Jao revealed that over 500,000 international students come to U.S. colleges each year.
“Most of them represent the promise of that country’s future. The State Department has estimated that 25% of all of the world’s future leaders are studying in the United States right now,” the field director added. “It’s in the mutuality of relationship that you begin to share life together. You begin to share stories together. You have opportunities to share the Gospel together. And all it takes is a simple invitation: ‘Would you come and have a meal with me? Would you have coffee at my home?'”
The family of Lu back in China shared in a statement with Boston University that the young student’s dream was to come to America to study, and that she had “fallen in love with Boston and its people.”
“We are grieving and at a loss for words to describe the pain and sadness we are experiencing following the sudden passing of our dear daughter, Lingzi. She was the joy of our lives. She was a bright and wonderful child. We were thrilled to watch her grow into an intelligent and beautiful young woman. She was a positive role model for many others,” the family added.

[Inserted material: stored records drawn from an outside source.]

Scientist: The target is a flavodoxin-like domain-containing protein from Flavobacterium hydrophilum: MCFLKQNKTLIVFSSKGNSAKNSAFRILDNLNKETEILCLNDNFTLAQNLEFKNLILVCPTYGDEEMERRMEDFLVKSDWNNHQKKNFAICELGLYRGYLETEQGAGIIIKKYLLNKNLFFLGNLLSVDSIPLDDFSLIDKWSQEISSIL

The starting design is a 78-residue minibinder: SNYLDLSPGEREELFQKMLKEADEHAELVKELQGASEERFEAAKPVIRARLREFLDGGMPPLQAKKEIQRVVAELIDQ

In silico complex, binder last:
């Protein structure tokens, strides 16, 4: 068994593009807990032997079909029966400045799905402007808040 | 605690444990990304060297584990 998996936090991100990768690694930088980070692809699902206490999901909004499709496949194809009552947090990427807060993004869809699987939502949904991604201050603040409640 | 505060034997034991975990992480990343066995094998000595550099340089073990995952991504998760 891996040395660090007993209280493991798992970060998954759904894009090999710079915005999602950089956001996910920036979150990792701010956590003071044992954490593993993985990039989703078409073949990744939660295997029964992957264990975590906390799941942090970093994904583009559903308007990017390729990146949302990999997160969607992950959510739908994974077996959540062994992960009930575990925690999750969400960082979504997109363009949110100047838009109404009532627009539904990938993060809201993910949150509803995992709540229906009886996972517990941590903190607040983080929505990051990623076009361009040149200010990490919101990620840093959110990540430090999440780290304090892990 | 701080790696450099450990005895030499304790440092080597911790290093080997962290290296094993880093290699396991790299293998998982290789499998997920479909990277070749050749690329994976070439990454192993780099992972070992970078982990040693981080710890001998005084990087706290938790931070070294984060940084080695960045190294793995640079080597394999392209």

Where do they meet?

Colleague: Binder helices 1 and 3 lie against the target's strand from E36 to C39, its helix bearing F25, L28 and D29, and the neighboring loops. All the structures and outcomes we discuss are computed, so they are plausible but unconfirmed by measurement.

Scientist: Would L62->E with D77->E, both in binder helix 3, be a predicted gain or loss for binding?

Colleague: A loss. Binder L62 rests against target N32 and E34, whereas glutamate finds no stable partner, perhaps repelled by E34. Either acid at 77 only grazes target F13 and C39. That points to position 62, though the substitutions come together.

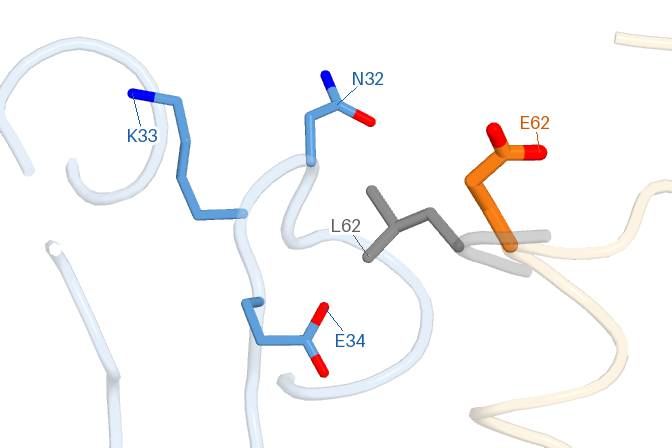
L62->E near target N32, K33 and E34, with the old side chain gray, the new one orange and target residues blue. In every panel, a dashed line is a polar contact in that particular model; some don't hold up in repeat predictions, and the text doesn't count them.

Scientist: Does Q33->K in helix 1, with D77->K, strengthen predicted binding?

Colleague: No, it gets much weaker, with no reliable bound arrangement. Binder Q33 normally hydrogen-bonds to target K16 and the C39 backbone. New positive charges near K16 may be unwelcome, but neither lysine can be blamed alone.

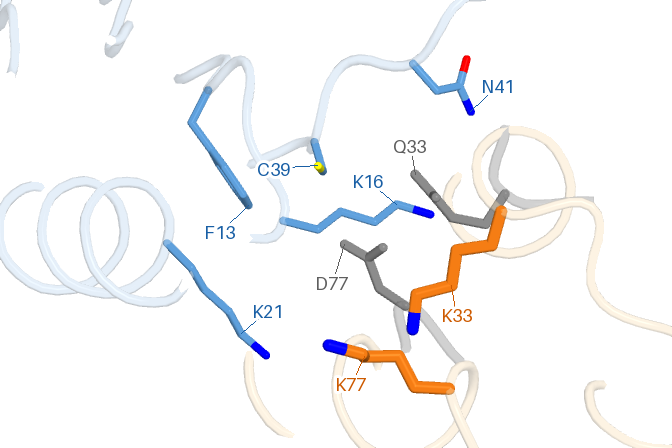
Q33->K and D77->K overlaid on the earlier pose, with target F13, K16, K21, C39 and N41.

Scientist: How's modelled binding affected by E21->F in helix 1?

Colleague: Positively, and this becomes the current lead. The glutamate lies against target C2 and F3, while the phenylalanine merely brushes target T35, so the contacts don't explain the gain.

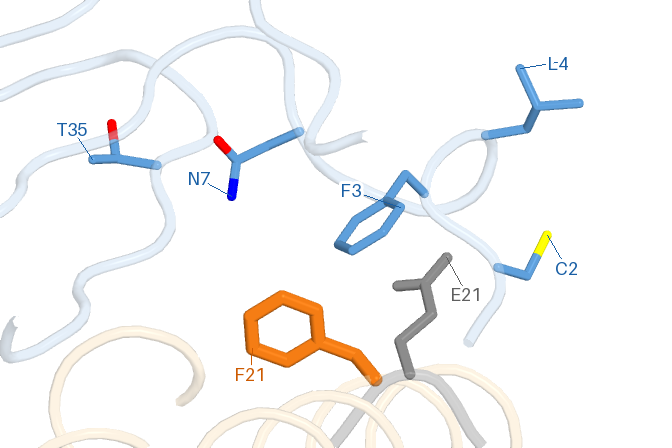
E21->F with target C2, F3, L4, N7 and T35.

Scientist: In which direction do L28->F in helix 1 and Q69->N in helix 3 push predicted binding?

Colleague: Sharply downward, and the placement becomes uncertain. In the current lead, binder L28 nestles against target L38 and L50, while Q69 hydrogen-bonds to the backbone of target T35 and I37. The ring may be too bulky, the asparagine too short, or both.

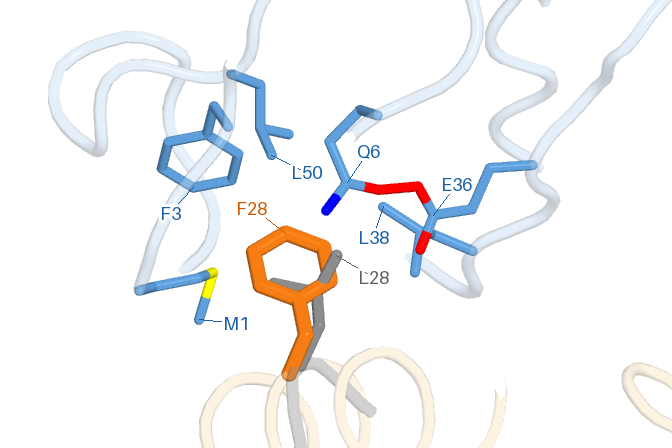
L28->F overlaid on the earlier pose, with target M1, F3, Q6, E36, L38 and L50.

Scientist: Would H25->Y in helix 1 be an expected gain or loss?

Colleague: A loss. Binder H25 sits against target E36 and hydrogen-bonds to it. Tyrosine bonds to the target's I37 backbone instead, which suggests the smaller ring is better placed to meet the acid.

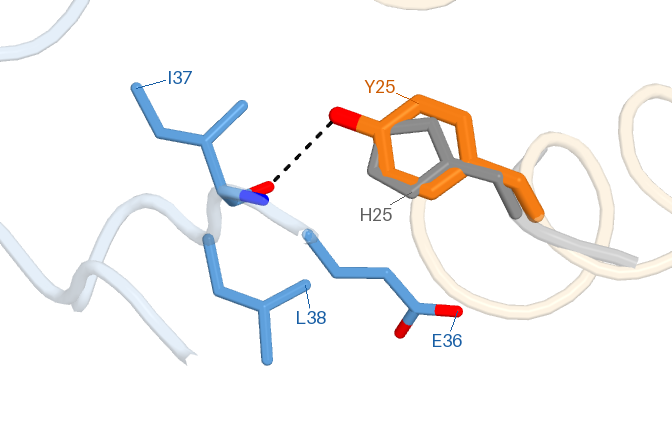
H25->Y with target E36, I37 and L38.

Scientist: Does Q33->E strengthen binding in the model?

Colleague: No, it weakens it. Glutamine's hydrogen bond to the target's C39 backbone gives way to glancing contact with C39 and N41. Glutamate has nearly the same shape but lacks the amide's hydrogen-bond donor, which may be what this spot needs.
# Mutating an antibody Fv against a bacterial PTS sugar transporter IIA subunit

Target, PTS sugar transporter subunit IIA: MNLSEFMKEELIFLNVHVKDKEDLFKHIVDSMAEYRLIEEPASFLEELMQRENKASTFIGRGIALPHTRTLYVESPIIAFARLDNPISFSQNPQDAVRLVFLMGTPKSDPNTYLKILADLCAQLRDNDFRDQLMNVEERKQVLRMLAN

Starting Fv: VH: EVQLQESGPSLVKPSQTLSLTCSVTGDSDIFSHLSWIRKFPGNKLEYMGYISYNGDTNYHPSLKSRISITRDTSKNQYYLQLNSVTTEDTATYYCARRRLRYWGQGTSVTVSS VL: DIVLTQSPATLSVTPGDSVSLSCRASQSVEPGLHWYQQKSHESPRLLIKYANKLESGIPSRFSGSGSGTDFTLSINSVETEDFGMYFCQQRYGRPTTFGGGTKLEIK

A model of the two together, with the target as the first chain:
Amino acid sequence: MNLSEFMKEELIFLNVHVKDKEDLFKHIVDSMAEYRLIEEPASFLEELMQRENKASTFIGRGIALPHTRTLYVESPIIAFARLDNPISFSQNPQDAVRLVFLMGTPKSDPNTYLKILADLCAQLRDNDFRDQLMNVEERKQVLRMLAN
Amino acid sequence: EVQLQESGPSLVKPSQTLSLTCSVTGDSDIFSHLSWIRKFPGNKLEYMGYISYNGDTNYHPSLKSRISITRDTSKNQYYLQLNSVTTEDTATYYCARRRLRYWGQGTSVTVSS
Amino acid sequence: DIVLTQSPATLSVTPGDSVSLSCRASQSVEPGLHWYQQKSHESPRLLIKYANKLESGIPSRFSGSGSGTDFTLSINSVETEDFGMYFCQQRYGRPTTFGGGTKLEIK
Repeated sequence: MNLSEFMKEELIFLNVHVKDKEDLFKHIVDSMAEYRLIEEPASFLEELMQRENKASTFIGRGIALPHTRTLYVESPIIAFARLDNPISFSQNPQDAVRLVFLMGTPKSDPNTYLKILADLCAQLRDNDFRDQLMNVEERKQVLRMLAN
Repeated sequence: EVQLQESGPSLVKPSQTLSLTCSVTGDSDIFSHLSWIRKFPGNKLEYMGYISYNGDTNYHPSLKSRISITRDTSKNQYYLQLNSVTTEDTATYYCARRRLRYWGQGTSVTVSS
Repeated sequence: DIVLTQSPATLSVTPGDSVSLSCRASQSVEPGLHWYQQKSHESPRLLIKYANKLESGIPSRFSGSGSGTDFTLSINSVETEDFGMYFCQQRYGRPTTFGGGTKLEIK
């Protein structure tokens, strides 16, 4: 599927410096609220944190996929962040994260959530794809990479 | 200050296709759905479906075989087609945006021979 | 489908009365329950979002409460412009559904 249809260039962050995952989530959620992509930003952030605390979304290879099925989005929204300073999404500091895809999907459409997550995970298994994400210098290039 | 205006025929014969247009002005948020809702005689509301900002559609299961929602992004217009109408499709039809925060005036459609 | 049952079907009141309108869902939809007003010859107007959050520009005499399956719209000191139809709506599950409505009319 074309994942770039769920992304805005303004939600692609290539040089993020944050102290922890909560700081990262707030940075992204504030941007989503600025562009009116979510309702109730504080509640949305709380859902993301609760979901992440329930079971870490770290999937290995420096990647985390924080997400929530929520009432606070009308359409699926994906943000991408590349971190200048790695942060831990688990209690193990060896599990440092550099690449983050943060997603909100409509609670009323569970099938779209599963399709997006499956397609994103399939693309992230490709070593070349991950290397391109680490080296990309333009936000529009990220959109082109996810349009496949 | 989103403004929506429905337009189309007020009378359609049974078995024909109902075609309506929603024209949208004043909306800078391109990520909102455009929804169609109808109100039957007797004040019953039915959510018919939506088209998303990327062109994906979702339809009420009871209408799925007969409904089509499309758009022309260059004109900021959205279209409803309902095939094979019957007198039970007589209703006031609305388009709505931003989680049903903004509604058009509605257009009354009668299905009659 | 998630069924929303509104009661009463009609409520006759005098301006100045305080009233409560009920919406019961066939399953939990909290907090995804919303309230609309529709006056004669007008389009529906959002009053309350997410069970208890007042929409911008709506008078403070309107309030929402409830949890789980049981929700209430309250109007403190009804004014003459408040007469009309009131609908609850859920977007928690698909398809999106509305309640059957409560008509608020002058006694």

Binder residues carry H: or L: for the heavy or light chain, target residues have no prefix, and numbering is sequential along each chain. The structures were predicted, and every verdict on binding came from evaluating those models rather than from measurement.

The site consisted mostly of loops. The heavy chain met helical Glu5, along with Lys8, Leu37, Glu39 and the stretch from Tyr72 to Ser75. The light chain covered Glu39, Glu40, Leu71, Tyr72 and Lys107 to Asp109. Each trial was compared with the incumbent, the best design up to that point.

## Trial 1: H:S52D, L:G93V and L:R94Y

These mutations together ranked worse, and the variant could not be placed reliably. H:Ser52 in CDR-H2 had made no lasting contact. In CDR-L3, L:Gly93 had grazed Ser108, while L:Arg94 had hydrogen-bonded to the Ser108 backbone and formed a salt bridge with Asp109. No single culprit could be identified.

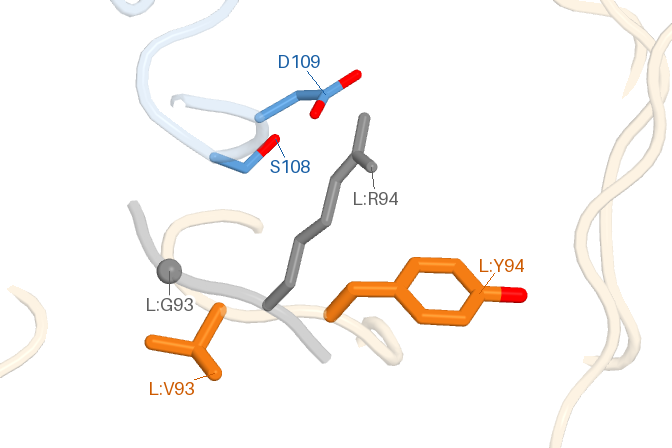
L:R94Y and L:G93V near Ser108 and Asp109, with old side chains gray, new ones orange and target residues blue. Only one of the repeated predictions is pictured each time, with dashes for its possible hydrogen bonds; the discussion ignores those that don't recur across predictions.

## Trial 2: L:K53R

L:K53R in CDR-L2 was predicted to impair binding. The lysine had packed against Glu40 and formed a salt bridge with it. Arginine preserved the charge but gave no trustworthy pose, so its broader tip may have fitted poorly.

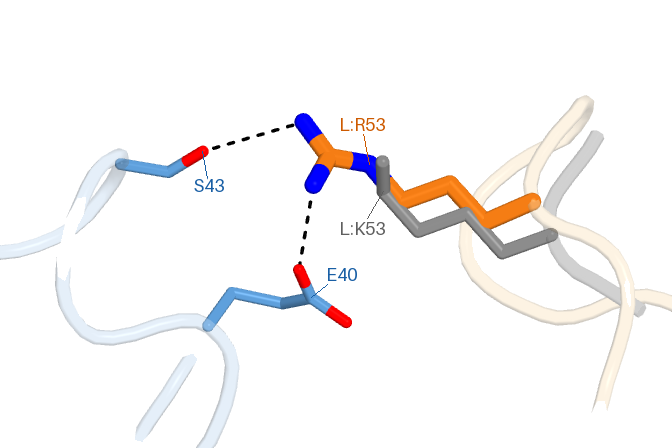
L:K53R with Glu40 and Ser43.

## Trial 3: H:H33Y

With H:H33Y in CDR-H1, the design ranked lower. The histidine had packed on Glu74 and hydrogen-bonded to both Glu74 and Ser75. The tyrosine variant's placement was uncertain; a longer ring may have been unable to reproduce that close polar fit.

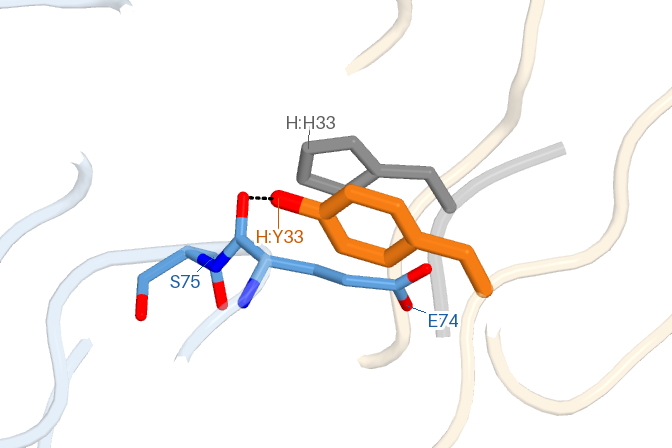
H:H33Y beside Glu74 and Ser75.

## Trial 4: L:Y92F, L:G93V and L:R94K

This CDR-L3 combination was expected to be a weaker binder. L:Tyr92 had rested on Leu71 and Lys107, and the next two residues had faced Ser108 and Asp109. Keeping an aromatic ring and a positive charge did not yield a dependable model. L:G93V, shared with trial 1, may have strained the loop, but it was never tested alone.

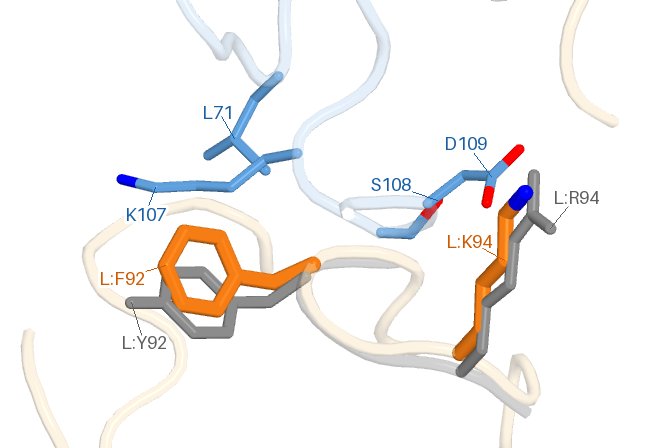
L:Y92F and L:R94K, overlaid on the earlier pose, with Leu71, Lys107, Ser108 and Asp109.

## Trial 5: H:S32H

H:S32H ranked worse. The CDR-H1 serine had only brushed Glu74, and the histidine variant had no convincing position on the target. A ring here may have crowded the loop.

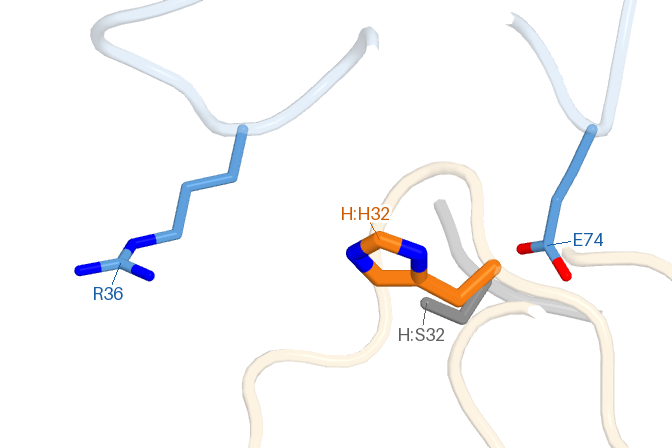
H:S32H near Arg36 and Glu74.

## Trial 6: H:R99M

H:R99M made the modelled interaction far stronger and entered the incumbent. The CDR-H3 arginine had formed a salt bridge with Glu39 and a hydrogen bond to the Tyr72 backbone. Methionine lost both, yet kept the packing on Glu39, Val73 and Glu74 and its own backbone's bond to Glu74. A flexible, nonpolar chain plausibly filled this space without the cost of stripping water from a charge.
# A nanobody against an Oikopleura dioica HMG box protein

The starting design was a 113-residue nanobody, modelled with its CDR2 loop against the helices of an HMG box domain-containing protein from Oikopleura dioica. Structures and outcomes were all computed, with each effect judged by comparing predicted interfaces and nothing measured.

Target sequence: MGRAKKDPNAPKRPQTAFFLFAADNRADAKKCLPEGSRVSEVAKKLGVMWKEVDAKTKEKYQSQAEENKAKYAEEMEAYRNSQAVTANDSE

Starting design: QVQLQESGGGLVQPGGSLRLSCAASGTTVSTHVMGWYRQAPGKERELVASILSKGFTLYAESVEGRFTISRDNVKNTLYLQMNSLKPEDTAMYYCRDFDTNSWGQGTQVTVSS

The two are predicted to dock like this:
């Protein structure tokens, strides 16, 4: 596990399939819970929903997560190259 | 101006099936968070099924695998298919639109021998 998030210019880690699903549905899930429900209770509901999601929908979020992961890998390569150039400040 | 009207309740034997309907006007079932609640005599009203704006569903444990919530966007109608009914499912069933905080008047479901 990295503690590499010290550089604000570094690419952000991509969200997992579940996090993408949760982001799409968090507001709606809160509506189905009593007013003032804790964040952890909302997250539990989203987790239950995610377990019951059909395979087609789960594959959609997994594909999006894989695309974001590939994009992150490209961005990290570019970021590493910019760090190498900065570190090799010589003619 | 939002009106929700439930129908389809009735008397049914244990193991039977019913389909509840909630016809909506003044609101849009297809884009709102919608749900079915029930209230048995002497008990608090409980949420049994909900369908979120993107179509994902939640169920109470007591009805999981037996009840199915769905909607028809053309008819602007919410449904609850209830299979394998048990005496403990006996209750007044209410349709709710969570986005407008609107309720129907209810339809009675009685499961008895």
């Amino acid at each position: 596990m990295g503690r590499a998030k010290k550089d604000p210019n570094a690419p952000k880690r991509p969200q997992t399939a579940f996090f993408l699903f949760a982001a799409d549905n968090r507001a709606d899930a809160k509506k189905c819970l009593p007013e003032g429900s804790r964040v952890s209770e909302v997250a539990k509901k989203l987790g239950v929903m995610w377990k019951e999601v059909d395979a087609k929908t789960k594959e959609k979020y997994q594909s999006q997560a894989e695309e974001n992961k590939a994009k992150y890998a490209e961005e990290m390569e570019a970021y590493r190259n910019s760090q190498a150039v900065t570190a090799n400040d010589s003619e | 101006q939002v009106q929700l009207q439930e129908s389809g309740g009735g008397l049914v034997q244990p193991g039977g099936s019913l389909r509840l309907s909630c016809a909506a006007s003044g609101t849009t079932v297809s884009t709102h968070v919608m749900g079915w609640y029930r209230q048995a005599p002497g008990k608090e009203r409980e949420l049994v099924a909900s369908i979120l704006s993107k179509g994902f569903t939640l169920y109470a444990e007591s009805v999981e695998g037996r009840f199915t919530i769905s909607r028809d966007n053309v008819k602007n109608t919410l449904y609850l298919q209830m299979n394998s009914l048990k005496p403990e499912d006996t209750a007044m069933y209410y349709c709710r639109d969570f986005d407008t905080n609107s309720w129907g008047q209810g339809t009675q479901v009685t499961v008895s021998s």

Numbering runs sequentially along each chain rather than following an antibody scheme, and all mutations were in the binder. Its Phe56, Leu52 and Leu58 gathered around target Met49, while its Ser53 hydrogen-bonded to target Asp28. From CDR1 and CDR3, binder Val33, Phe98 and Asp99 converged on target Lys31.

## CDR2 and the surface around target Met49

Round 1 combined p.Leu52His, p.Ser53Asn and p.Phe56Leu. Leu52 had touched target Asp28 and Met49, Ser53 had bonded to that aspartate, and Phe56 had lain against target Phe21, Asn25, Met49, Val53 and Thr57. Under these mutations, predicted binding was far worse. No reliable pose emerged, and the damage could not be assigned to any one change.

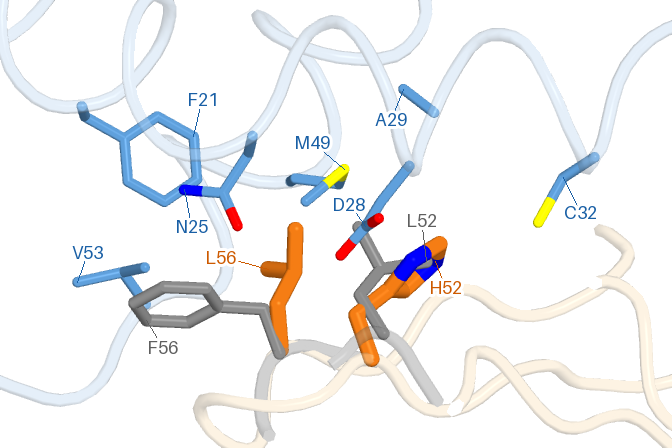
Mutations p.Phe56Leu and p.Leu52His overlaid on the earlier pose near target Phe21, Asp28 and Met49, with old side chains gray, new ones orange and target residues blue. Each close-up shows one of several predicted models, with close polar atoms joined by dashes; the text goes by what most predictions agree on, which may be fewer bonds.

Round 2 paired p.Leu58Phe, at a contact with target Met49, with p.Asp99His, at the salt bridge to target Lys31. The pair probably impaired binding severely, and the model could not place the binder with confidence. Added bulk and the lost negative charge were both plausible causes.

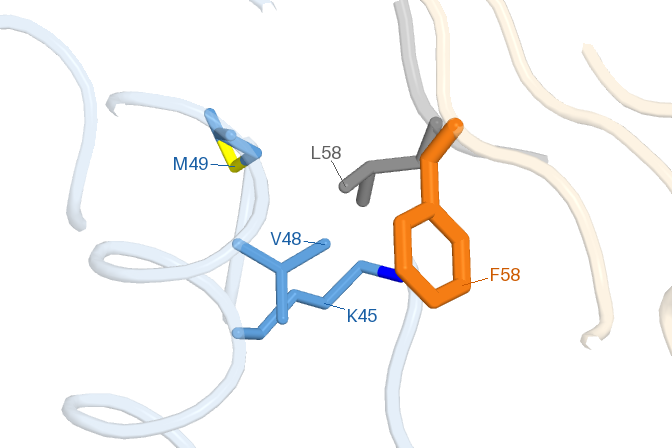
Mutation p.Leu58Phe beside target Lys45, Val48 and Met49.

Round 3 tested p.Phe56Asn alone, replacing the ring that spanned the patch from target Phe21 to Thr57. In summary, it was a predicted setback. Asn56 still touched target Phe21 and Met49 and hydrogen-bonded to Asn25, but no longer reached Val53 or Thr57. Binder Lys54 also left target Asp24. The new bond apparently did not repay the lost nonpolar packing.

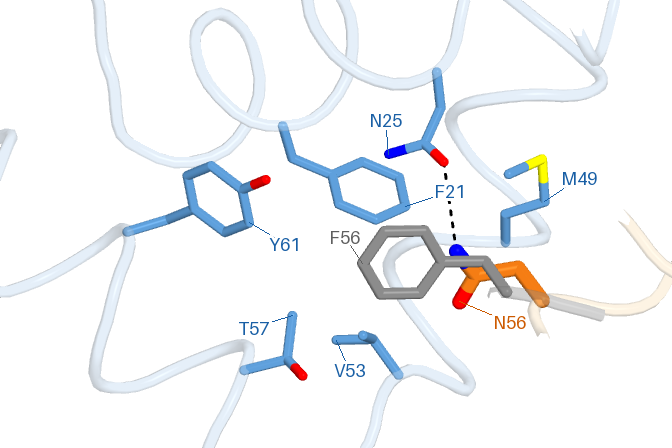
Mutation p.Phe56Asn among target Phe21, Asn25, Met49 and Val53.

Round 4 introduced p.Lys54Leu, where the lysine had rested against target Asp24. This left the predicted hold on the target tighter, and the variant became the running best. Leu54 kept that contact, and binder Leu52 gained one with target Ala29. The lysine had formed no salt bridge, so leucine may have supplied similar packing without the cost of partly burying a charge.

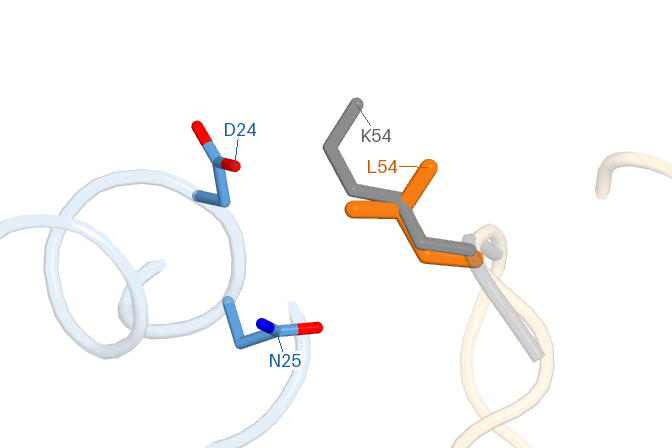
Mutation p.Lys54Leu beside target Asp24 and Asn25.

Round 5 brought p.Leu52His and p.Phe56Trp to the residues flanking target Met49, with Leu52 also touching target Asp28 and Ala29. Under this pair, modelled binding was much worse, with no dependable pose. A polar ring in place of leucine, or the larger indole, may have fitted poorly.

Boston police and the rest of America are waiting to find out what pushed 19-year-old suspect Dzhokhar Tsarnaev and his older brother, 26-year-old Tamerlan Tsarnaev to commit the crime. While Tamerlan was killed in a shootout with police Thursday night, Dzhokhar is in custody. The teen is currently recovering in the hospital from a self-inflicted gunshot to the throat, and may face charges of federal terrorism and state murder.
KAZAKHSTAN: In what may be the first such instance in Kazakhstan, a court has ordered religious literature to be destroyed. Forum 18 reports a total of 121 books confiscated from a Baptist, Vyacheslav Cherkasov, were ordered destroyed in the northern Akmola Region, according to the verdict seen by Forum 18 News Service. The books comprise Bibles, Children’s Bibles, and other books and leaflets on the Christian faith, mainly in the Kazakh language. Cherkasov was also fined one month’s average wage. If he loses his appeal, court executors will carry out the destruction. A Justice Ministry official in the capital Astana told Forum 18 that “most likely the books would be burnt”. A state Agency of Religious Affairs (ARA) official told Forum 18 that “I’m not interested in whether court executors are bothered by having to destroy religious literature”. Local Council of Churches Baptists told Forum 18 that “we were shocked – this is sacrilege and illegality”. Human rights defender Yevgeni Zhovtis of the Kazakhstan International Bureau for Human Rights and the Rule of Law sounded distressed, telling Forum 18 that “this is terrible, terrible”. Religious literature is frequently confiscated, and the state appears committed to using censorship and other freedom of religion or belief violations as a means to control society.
Forum 18 can recall no other court decision in Kazakhstan ordering religious literature to be destroyed. In April 2012 a court initially ordered two religious books, including a Bible to be destroyed as part of an administrative case, according to the decision seen by Forum 18. However, exactly two weeks later the same judge reversed their decision when the individual from whom they had been confiscated complained. The individual was acquitted of any wrongdoing and the destruction decision was later annulled. Similarly, no officials, members of religious communities, or human rights defenders contacted by Forum 18 could recall such court-ordered destructions either. “We know that religious literature has frequently been confiscated since the new Religion Law came into force in 2011,” Zhovtis told Forum 18. “But I’ve never heard that religious literature is being destroyed, unless it is extremist.”